---- Given records
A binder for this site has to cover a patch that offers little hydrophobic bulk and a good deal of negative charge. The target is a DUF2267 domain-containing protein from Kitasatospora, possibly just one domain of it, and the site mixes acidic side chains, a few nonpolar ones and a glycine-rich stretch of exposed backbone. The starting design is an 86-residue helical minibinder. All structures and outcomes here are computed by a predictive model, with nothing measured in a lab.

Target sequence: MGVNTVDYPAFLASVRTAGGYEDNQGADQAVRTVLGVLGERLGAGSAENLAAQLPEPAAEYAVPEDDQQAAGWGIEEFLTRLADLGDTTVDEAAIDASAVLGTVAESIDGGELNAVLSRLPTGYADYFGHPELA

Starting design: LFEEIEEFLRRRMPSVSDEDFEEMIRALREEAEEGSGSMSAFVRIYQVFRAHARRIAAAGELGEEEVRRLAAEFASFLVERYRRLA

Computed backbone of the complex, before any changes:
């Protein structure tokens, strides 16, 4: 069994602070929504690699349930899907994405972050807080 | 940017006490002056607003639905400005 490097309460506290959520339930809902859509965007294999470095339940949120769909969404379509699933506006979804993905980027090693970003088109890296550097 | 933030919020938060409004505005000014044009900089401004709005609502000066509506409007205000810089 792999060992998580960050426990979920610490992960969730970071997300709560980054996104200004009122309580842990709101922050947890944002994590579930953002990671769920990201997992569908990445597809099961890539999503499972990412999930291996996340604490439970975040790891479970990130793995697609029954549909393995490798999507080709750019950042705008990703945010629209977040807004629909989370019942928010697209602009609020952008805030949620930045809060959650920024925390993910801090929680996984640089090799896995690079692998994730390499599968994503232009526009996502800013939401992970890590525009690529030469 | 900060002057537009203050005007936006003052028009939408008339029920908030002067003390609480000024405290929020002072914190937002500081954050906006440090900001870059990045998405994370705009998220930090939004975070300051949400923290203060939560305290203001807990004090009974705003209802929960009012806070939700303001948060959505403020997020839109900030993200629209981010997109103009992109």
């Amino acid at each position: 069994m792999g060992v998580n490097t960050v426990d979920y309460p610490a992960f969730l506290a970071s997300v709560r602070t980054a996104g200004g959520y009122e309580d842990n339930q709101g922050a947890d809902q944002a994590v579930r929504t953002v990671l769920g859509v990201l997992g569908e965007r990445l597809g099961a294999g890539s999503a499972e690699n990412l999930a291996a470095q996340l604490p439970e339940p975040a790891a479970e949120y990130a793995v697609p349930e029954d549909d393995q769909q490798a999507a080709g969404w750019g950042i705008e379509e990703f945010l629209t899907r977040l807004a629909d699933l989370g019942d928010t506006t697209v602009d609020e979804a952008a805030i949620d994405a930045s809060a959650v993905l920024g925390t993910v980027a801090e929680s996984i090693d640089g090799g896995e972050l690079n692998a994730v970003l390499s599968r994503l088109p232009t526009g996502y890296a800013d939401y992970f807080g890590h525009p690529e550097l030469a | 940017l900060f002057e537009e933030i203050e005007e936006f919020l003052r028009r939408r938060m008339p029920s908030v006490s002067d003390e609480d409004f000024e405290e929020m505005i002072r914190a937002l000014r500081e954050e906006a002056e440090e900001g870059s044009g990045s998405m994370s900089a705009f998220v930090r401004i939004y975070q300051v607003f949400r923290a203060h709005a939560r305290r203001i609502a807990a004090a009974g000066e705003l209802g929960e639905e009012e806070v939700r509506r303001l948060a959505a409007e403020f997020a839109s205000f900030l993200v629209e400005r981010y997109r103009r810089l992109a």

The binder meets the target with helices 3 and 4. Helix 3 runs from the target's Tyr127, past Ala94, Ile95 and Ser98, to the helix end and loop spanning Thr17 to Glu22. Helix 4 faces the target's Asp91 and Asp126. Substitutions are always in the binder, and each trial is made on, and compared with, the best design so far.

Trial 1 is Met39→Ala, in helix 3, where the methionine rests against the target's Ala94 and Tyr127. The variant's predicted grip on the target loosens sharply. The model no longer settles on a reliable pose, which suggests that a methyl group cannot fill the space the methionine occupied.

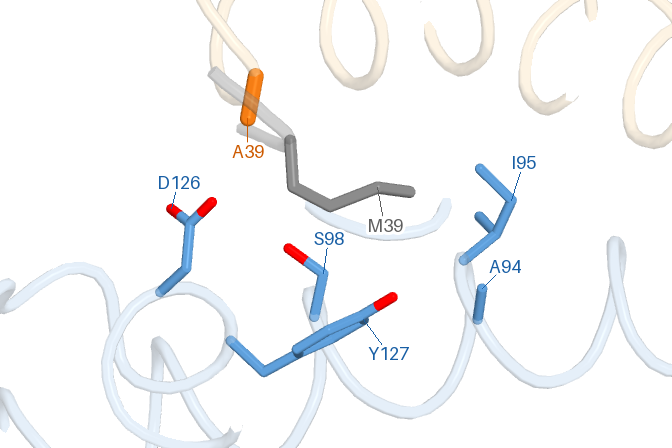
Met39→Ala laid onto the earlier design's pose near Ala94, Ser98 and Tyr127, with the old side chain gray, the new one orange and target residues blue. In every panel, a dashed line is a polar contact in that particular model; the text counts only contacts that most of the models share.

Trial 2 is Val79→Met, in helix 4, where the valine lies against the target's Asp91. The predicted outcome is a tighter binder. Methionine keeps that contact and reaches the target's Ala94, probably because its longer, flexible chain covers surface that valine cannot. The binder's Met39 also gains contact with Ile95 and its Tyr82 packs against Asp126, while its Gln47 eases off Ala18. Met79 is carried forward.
--------
Your assignment — What is needed is an exact repeat of the records, with every picture left out.

Your response —
A binder for this site has to cover a patch that offers little hydrophobic bulk and a good deal of negative charge. The target is a DUF2267 domain-containing protein from Kitasatospora, possibly just one domain of it, and the site mixes acidic side chains, a few nonpolar ones and a glycine-rich stretch of exposed backbone. The starting design is an 86-residue helical minibinder. All structures and outcomes here are computed by a predictive model, with nothing measured in a lab.

Target sequence: MGVNTVDYPAFLASVRTAGGYEDNQGADQAVRTVLGVLGERLGAGSAENLAAQLPEPAAEYAVPEDDQQAAGWGIEEFLTRLADLGDTTVDEAAIDASAVLGTVAESIDGGELNAVLSRLPTGYADYFGHPELA

Starting design: LFEEIEEFLRRRMPSVSDEDFEEMIRALREEAEEGSGSMSAFVRIYQVFRAHARRIAAAGELGEEEVRRLAAEFASFLVERYRRLA

Computed backbone of the complex, before any changes:
């Protein structure tokens, strides 16, 4: 069994602070929504690699349930899907994405972050807080 | 940017006490002056607003639905400005 490097309460506290959520339930809902859509965007294999470095339940949120769909969404379509699933506006979804993905980027090693970003088109890296550097 | 933030919020938060409004505005000014044009900089401004709005609502000066509506409007205000810089 792999060992998580960050426990979920610490992960969730970071997300709560980054996104200004009122309580842990709101922050947890944002994590579930953002990671769920990201997992569908990445597809099961890539999503499972990412999930291996996340604490439970975040790891479970990130793995697609029954549909393995490798999507080709750019950042705008990703945010629209977040807004629909989370019942928010697209602009609020952008805030949620930045809060959650920024925390993910801090929680996984640089090799896995690079692998994730390499599968994503232009526009996502800013939401992970890590525009690529030469 | 900060002057537009203050005007936006003052028009939408008339029920908030002067003390609480000024405290929020002072914190937002500081954050906006440090900001870059990045998405994370705009998220930090939004975070300051949400923290203060939560305290203001807990004090009974705003209802929960009012806070939700303001948060959505403020997020839109900030993200629209981010997109103009992109």
């Amino acid at each position: 069994m792999g060992v998580n490097t960050v426990d979920y309460p610490a992960f969730l506290a970071s997300v709560r602070t980054a996104g200004g959520y009122e309580d842990n339930q709101g922050a947890d809902q944002a994590v579930r929504t953002v990671l769920g859509v990201l997992g569908e965007r990445l597809g099961a294999g890539s999503a499972e690699n990412l999930a291996a470095q996340l604490p439970e339940p975040a790891a479970e949120y990130a793995v697609p349930e029954d549909d393995q769909q490798a999507a080709g969404w750019g950042i705008e379509e990703f945010l629209t899907r977040l807004a629909d699933l989370g019942d928010t506006t697209v602009d609020e979804a952008a805030i949620d994405a930045s809060a959650v993905l920024g925390t993910v980027a801090e929680s996984i090693d640089g090799g896995e972050l690079n692998a994730v970003l390499s599968r994503l088109p232009t526009g996502y890296a800013d939401y992970f807080g890590h525009p690529e550097l030469a | 940017l900060f002057e537009e933030i203050e005007e936006f919020l003052r028009r939408r938060m008339p029920s908030v006490s002067d003390e609480d409004f000024e405290e929020m505005i002072r914190a937002l000014r500081e954050e906006a002056e440090e900001g870059s044009g990045s998405m994370s900089a705009f998220v930090r401004i939004y975070q300051v607003f949400r923290a203060h709005a939560r305290r203001i609502a807990a004090a009974g000066e705003l209802g929960e639905e009012e806070v939700r509506r303001l948060a959505a409007e403020f997020a839109s205000f900030l993200v629209e400005r981010y997109r103009r810089l992109a």

The binder meets the target with helices 3 and 4. Helix 3 runs from the target's Tyr127, past Ala94, Ile95 and Ser98, to the helix end and loop spanning Thr17 to Glu22. Helix 4 faces the target's Asp91 and Asp126. Substitutions are always in the binder, and each trial is made on, and compared with, the best design so far.

Trial 1 is Met39→Ala, in helix 3, where the methionine rests against the target's Ala94 and Tyr127. The variant's predicted grip on the target loosens sharply. The model no longer settles on a reliable pose, which suggests that a methyl group cannot fill the space the methionine occupied.

Met39→Ala laid onto the earlier design's pose near Ala94, Ser98 and Tyr127, with the old side chain gray, the new one orange and target residues blue. In every panel, a dashed line is a polar contact in that particular model; the text counts only contacts that most of the models share.

Trial 2 is Val79→Met, in helix 4, where the valine lies against the target's Asp91. The predicted outcome is a tighter binder. Methionine keeps that contact and reaches the target's Ala94, probably because its longer, flexible chain covers surface that valine cannot. The binder's Met39 also gains contact with Ile95 and its Tyr82 packs against Asp126, while its Gln47 eases off Ala18. Met79 is carried forward.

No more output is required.